One of the phrases on the poster – the District Conscription Office – impressed me (it still impresses me today). It had the ring of a genuine military operation. I was seventeen years old when the year of my birth, 1963, appeared on the posters. On 6 April 1981, I walked into the District Conscription Office, thereby obeying the very first command of my time as a soldier.
I can see the date in my health record. The health record book was begun on the day of recruitment and – this was the intention – it was updated throughout the remainder of my military career. Stages in your life were recorded there according to phases or categories of fitness.
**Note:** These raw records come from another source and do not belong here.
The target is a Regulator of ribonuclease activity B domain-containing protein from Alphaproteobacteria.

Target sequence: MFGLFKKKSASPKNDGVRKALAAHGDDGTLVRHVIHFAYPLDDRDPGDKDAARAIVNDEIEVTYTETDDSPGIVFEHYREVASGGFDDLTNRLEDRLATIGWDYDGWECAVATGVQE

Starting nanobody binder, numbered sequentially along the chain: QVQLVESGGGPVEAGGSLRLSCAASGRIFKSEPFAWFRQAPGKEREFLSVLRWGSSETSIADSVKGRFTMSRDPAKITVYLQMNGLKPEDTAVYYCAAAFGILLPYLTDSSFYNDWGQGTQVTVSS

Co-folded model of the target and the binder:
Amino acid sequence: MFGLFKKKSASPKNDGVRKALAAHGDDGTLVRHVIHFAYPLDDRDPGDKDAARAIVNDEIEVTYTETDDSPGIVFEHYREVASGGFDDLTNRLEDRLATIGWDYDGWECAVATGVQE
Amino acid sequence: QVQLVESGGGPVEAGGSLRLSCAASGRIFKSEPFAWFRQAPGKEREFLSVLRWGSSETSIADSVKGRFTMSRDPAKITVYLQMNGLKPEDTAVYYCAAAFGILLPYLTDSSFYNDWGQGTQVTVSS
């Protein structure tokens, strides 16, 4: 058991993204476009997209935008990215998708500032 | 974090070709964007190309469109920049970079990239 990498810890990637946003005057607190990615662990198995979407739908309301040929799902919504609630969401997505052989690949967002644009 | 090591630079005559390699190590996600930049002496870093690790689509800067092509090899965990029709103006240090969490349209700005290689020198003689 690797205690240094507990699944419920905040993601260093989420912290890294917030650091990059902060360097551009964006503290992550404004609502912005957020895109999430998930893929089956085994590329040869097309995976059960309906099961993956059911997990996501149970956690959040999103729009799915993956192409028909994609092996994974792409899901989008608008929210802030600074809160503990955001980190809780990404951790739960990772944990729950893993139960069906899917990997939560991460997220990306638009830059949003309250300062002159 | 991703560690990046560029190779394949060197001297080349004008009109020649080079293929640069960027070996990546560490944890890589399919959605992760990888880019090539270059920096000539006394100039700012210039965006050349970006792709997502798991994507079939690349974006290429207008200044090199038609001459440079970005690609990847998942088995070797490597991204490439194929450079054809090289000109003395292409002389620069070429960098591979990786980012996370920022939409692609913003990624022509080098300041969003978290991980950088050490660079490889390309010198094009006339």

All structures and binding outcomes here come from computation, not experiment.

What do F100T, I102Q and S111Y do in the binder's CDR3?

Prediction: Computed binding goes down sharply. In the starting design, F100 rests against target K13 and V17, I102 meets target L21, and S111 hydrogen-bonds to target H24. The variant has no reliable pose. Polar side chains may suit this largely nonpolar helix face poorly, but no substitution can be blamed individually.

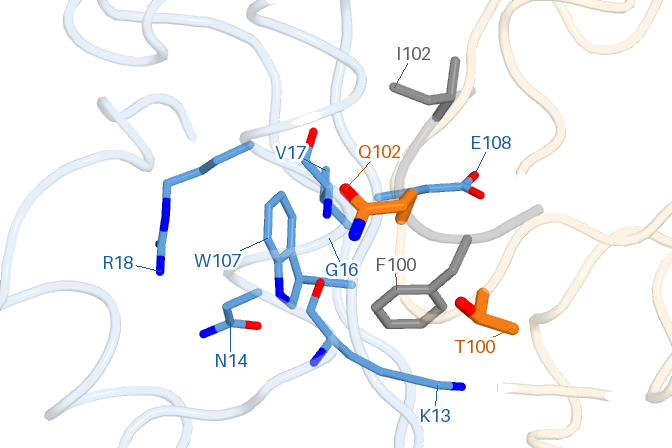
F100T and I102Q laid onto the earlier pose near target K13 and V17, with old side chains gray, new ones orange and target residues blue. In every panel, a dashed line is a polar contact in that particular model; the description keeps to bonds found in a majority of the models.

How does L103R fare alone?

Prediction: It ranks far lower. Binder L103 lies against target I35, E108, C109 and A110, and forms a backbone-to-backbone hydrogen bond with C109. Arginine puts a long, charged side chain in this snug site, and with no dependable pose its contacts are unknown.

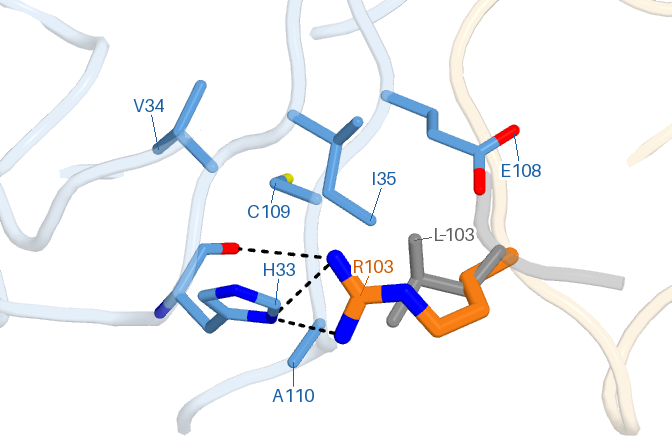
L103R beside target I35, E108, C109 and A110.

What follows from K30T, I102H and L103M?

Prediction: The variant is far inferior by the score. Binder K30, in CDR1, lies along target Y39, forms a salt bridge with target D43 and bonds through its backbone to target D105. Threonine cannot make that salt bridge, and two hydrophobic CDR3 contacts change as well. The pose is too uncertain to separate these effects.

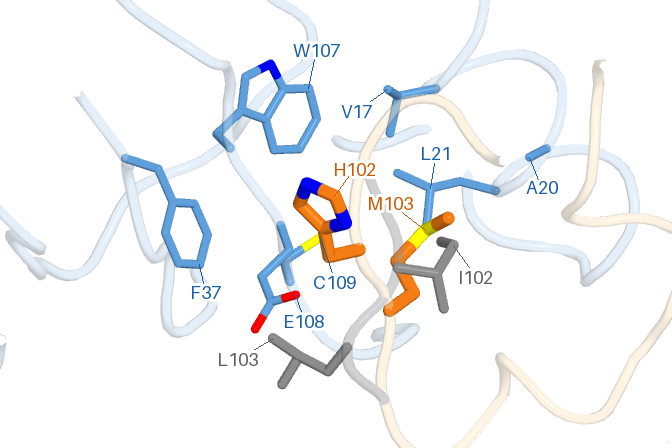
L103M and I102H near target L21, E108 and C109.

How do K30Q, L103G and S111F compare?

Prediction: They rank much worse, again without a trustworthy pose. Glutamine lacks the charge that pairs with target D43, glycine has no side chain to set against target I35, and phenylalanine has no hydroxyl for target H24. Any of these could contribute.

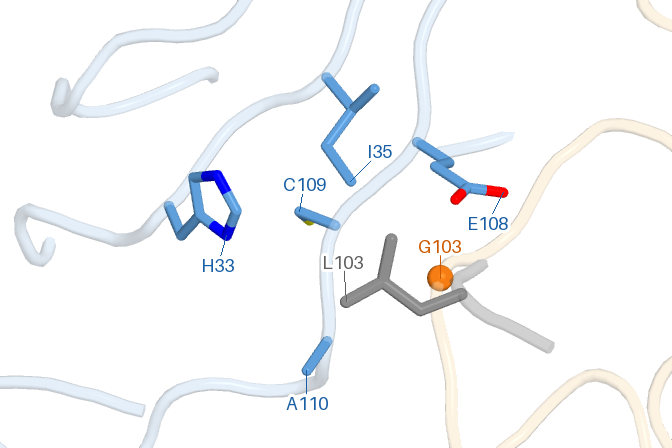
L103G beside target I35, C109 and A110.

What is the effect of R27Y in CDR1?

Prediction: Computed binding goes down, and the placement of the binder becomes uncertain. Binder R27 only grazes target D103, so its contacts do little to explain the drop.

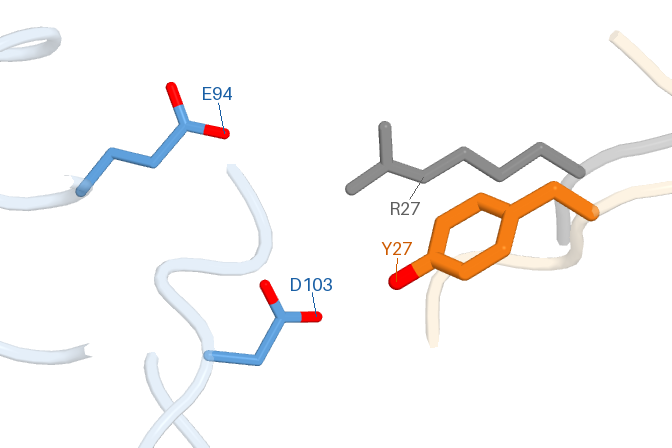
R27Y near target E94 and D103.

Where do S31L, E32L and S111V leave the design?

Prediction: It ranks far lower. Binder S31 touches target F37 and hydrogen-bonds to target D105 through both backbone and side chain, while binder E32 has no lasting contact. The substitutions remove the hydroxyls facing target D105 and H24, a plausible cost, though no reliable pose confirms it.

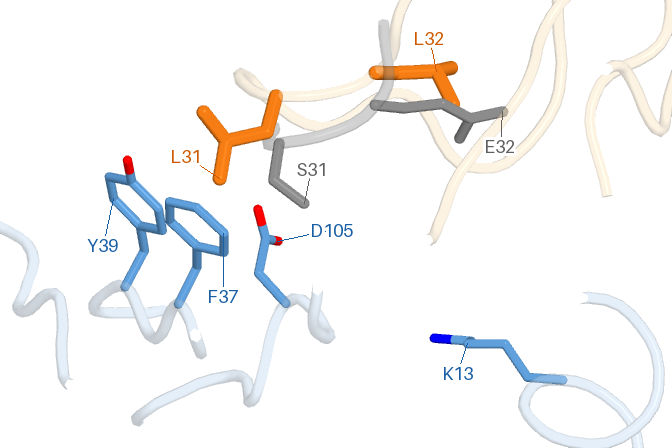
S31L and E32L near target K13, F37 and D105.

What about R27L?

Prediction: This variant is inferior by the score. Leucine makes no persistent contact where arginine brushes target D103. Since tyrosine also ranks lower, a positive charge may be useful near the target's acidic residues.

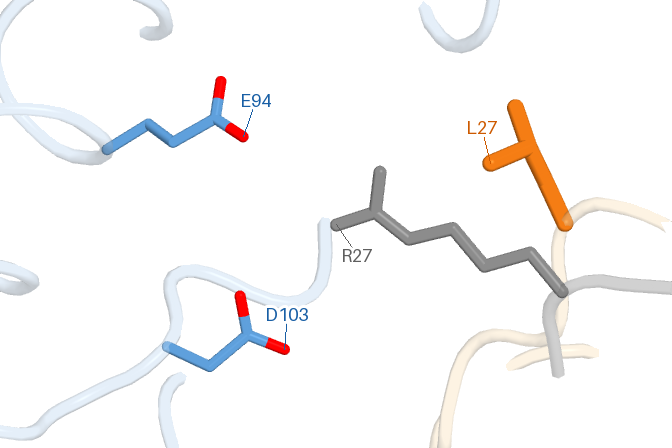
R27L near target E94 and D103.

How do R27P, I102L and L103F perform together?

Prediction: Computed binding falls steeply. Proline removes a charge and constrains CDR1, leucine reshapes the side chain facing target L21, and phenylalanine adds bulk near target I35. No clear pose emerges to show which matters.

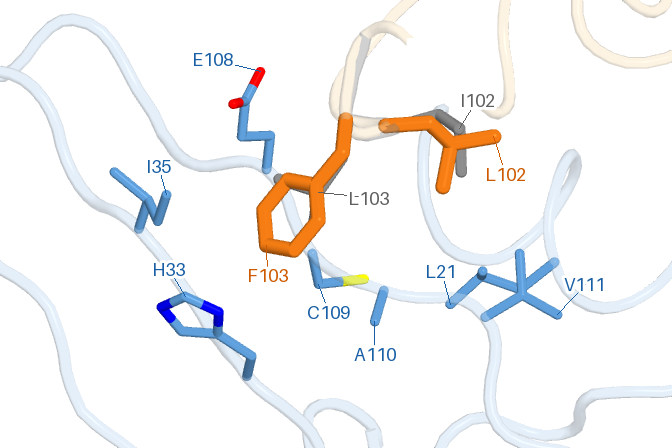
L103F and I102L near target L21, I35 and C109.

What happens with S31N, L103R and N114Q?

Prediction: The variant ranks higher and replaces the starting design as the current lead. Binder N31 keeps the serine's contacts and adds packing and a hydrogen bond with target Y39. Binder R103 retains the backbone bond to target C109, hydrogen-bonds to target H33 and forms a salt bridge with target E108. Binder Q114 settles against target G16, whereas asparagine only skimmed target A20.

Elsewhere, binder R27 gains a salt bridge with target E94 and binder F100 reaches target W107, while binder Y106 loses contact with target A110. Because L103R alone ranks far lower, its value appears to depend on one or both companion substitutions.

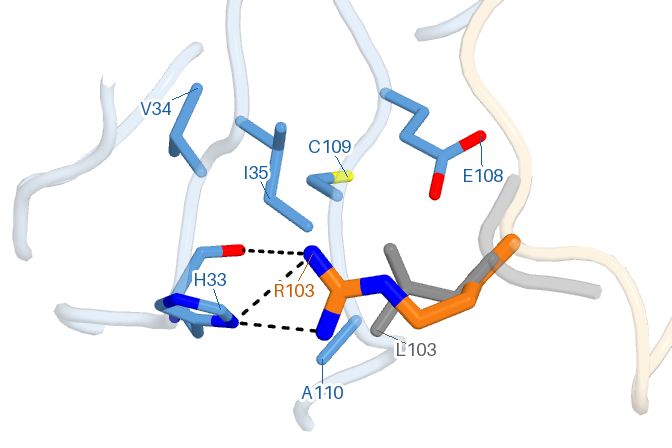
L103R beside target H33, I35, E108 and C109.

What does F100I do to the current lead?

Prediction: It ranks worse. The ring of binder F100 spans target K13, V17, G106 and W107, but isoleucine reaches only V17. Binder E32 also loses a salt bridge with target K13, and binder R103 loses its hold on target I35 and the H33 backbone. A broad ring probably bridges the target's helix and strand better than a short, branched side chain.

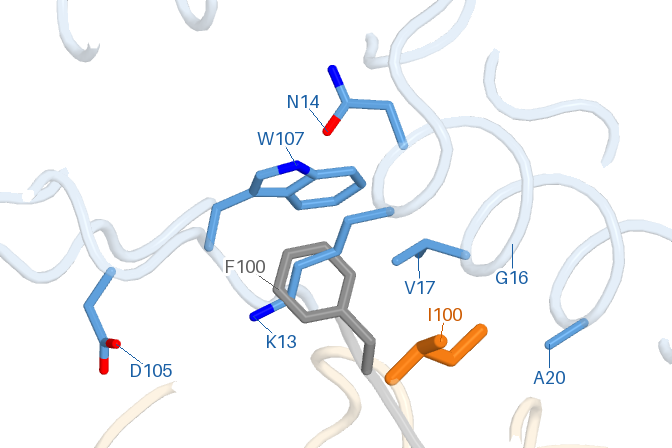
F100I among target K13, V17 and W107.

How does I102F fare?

As a soldier in the National People’s Army, you progressed through various kinds of deployment appropriate to your age and physical condition. On 4 April 1986, at the time of the final entry, twenty-seven of the thirty-eight possible service categories still remained available to me.
In some ways, the brown card-bound health record is my very first diary. Although strictly military and medical in character, some of the entries contain details that I find astonishing today. Entry for 7 February 1984: ‘On 31.1 several slabs fell on the pat.’s lower back / lumbar x-ray / urinalysis.’ What slabs? I remember none of it.
When soldiers were discharged from military service, the health record was entrusted to them ‘for personal safekeeping’ until the next call-up. To ensure nothing untoward occurred, there were ‘Instructions for the Safekeeping of the Health Record’ printed inside its card cover: three paragraphs in small font and three more on what you were expected to do, divided into further points and sub-points, including the proper treatment of what was referred to as ‘medical resources’, which included the gas-mask goggles that were supposed to be retained by their owner after active service and be appropriately maintained, protected and kept at the ready. According to Section 3, Sub-section 2, Paragraph a), the gas-mask goggles were to be ‘brought with you to each new call-up to military service’. Otherwise, any use of them was prohibited, though some of my friends disregarded this because the little plastic frames with straps to go round the ears, reminiscent of rubber bands, would never slip off your head when you were playing football. When we caught sight of a striker wearing gas-mask goggles, it was impossible not to think of Wolfgang Borchert, who we read enthusiastically in our first year at university: ‘You call those spectacles? I think you’re being deliberately odd.’